Temos leis herdadas de períodos totalitários que se esconderam em nosso
ordenamento jurídico. Ou seja, esperamos por uma reforma jurídica que
racionalize nosso direito a partir de princípios gerais de liberdade
social. Seria bom lembrar como temos uma lei constitucional que legaliza
golpes militares.

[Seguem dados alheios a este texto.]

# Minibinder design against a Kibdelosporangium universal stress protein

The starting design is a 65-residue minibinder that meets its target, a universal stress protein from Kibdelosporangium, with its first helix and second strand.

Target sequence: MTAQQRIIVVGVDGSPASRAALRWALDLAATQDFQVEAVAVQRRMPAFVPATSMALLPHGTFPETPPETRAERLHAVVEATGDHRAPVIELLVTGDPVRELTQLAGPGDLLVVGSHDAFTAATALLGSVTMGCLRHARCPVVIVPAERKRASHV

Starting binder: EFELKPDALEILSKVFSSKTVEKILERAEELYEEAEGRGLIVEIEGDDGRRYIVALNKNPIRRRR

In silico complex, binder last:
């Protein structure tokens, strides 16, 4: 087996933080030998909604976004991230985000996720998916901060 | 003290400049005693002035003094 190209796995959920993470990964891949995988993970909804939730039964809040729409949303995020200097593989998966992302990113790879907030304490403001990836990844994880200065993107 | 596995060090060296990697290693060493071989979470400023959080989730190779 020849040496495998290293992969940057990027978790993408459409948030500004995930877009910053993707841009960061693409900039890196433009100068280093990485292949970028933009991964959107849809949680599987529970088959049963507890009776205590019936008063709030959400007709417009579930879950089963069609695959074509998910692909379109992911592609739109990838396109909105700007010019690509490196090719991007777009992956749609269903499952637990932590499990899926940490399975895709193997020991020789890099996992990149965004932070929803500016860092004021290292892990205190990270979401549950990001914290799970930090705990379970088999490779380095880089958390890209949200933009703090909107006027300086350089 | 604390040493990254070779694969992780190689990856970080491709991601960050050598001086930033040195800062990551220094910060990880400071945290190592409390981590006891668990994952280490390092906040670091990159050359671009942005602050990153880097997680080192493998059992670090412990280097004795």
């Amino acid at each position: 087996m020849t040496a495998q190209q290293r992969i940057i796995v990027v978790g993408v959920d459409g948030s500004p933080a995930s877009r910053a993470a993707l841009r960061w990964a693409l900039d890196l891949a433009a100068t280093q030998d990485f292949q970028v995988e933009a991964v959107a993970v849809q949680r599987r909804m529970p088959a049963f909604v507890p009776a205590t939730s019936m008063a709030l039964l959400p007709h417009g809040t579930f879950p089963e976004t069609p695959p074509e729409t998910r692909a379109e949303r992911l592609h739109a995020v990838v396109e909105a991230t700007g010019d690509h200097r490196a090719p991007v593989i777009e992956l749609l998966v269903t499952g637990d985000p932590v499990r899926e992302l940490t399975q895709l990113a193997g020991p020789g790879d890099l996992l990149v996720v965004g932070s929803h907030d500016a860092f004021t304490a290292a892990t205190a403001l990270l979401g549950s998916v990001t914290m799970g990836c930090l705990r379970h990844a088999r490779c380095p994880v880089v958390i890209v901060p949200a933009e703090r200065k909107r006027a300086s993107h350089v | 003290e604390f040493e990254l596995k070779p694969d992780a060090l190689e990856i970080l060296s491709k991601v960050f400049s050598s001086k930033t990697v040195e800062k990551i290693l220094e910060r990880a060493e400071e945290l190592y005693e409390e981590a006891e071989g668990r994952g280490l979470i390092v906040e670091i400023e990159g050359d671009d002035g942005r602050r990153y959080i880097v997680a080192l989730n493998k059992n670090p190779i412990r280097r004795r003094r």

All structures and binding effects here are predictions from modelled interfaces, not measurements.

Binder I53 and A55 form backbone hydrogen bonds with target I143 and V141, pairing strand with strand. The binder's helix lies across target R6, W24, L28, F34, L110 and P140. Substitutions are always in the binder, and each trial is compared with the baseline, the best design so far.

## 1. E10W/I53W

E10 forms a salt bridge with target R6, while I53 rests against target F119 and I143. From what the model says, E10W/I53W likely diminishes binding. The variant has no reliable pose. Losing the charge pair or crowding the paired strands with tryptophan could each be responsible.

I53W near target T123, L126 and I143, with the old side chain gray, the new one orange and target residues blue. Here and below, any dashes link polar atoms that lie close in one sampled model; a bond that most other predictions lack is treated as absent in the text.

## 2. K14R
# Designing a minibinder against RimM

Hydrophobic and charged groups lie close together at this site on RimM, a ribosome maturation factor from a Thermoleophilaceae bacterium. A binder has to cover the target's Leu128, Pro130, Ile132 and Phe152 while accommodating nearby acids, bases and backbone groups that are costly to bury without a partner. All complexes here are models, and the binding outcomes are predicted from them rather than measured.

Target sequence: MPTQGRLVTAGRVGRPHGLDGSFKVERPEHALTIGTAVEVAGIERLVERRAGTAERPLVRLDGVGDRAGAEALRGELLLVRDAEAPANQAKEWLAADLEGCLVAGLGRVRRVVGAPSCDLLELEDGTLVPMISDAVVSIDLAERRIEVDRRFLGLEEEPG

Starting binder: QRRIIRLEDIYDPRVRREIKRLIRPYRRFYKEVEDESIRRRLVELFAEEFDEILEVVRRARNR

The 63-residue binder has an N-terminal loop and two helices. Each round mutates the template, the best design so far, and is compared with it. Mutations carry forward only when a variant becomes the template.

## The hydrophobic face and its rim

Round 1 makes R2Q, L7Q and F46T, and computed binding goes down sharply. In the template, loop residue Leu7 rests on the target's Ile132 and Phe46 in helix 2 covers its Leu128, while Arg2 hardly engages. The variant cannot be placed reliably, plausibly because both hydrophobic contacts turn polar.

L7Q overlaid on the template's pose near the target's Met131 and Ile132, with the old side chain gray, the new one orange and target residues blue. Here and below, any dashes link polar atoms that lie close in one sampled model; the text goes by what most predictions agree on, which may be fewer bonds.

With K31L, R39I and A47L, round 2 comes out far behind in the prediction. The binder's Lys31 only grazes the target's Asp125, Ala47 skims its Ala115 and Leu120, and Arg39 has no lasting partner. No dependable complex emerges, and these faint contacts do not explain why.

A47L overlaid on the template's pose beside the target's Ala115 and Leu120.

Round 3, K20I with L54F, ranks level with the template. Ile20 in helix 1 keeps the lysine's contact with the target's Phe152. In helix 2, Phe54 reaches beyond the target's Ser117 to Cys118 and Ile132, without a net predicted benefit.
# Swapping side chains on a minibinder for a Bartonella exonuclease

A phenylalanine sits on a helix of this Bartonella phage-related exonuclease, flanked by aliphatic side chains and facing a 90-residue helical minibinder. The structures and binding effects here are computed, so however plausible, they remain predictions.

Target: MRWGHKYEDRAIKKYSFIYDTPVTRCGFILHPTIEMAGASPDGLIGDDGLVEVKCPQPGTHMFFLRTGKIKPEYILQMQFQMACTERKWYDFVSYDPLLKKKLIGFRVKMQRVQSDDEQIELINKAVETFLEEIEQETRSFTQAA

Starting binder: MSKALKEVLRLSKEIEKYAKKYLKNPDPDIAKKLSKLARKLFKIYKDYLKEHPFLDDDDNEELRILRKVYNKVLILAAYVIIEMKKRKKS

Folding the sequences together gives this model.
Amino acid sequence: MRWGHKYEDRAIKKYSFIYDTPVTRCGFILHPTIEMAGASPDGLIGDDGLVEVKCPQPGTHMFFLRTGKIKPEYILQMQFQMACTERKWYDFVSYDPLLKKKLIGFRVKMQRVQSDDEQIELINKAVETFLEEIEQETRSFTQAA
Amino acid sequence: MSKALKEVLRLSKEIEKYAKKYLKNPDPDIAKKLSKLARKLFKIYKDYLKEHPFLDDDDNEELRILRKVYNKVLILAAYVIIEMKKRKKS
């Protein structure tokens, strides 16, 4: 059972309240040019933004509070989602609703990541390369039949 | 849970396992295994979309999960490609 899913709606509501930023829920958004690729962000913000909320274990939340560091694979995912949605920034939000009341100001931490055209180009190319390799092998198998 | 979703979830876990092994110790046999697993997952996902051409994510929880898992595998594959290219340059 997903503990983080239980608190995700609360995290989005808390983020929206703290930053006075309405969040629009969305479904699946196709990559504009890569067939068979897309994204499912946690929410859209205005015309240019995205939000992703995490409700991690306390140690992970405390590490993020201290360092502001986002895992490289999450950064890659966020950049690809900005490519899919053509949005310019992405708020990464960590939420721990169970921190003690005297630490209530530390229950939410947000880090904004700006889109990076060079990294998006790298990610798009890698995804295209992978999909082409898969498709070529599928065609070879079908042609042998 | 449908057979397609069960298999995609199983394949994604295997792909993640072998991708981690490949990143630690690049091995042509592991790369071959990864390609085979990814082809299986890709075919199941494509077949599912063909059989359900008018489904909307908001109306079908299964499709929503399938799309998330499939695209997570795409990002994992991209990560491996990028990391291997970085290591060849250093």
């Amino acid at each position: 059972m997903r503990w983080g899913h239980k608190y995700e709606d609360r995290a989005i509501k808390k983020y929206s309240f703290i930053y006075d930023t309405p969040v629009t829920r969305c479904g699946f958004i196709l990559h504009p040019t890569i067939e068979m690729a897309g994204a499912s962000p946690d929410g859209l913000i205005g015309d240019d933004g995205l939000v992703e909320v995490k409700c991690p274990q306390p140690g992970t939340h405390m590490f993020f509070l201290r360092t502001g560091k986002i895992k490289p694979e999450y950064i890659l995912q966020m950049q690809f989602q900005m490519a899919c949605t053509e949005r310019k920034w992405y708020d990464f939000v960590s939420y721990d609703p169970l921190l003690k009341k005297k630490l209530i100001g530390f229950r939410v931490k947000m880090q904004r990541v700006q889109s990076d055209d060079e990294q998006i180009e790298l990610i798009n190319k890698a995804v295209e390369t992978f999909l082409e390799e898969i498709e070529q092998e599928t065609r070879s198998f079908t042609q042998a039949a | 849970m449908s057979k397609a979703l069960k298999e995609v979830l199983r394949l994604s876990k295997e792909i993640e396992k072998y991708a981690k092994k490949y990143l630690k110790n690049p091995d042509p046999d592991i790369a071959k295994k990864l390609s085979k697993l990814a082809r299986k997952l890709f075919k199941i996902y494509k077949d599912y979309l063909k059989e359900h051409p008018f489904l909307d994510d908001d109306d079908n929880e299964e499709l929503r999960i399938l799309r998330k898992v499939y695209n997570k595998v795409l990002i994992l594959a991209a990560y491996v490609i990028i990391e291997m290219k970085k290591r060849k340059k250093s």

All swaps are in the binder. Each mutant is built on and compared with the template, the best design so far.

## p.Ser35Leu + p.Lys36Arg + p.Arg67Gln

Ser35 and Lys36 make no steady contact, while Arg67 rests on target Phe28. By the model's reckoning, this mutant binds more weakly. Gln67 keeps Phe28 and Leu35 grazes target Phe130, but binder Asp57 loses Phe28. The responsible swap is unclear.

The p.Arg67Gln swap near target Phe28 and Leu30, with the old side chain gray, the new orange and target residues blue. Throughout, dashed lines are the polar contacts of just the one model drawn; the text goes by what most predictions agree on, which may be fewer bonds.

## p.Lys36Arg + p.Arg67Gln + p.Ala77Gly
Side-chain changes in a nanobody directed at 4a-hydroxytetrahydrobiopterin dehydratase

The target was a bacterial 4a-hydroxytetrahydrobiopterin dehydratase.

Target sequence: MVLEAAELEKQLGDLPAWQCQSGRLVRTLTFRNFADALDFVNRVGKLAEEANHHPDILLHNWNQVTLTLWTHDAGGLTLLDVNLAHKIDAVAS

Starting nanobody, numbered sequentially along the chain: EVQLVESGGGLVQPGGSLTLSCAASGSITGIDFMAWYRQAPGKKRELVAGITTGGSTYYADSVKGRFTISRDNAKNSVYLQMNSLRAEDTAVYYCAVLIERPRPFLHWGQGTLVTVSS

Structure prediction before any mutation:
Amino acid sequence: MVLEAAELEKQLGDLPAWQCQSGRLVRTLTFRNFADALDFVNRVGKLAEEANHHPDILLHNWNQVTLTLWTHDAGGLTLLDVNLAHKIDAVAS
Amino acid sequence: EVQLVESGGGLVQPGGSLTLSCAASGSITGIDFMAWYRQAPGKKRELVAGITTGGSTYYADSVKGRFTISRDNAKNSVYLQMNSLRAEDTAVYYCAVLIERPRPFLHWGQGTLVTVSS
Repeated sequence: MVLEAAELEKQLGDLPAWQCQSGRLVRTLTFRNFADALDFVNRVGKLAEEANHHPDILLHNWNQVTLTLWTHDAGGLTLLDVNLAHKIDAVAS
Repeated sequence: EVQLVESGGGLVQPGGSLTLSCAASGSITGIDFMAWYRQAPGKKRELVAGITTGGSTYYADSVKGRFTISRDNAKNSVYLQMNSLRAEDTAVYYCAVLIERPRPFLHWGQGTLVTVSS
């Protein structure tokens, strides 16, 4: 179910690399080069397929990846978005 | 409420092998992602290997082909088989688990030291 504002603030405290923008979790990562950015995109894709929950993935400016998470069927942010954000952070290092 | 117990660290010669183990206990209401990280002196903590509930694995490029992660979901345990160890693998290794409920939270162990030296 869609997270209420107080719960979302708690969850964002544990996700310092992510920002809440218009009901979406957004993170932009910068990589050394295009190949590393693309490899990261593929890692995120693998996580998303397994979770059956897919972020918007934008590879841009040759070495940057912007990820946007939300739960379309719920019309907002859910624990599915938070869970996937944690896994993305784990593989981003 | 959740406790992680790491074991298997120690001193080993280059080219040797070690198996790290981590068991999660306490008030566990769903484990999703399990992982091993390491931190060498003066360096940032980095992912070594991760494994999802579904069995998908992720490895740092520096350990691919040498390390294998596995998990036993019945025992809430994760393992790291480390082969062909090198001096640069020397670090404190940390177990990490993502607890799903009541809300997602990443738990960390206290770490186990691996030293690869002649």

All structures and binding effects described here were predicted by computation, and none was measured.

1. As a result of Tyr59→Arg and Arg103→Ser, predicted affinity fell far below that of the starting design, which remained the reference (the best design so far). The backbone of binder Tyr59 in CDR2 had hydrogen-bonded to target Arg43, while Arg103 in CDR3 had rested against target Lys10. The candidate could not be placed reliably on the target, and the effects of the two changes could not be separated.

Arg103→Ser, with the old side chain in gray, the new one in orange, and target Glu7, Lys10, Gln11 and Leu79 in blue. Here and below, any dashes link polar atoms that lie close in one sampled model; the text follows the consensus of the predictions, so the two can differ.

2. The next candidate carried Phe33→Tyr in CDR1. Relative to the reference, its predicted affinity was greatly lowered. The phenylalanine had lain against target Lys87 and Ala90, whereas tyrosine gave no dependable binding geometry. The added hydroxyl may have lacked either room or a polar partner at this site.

Basta lermos com calma o Artigo 142, no qual as
Forças Armadas são descritas como “garantidoras dos poderes
constitucionais e, por iniciativa de qualquer destes, da lei e da
ordem”. Ou seja, basta, digamos, o presidente do Senado pedir a
intervenção militar em garantia da lei (mas qual? sob qual
interpretação?) e da ordem (social? moral? jurídica?) para que um golpe
militar esteja legalizado constitucionalmente.
Diante desse
cenário de desagregação normativa da vida social por causa da
incapacidade da sociedade brasileira de elaborar seu passado, poderia
esperar-se que a instalação de uma Comissão da Verdade servisse para
iniciar um real processo de reconciliação nacional. Temos, porém,
sólidas razões para -duvidarmos disso.
Um dos
pontos mais aberrantes da comissão é a indicação de que seus integrantes
devam ser pessoas “isentas”. Uma piada de mau gosto. Há de se perguntar
quem seria suficientemente amoral para ser isento diante de crimes
contra a humanidade e atos bárbaros de violência estatal contra setores
descontentes da população. Quem pode ser isento diante da informação de
que integrantes do Exército, no combate à Guerrilha do Araguaia, jogavam
camponeses de helicópteros e estupravam mulheres da região? Há algo de
profundamente intolerável em pedidos de “isenção” nesse contexto.
Um dos
exemplos pedagógicos de tal isenção pode ser encontrado no próprio dia
de anúncio da criação da Comissão da Verdade. Diante da pressão dos
militares, Vera Paiva, filha do deputado desaparecido Rubem Paiva, não
pôde ler seu discurso, deixando os parentes de desaparecidos sem voz.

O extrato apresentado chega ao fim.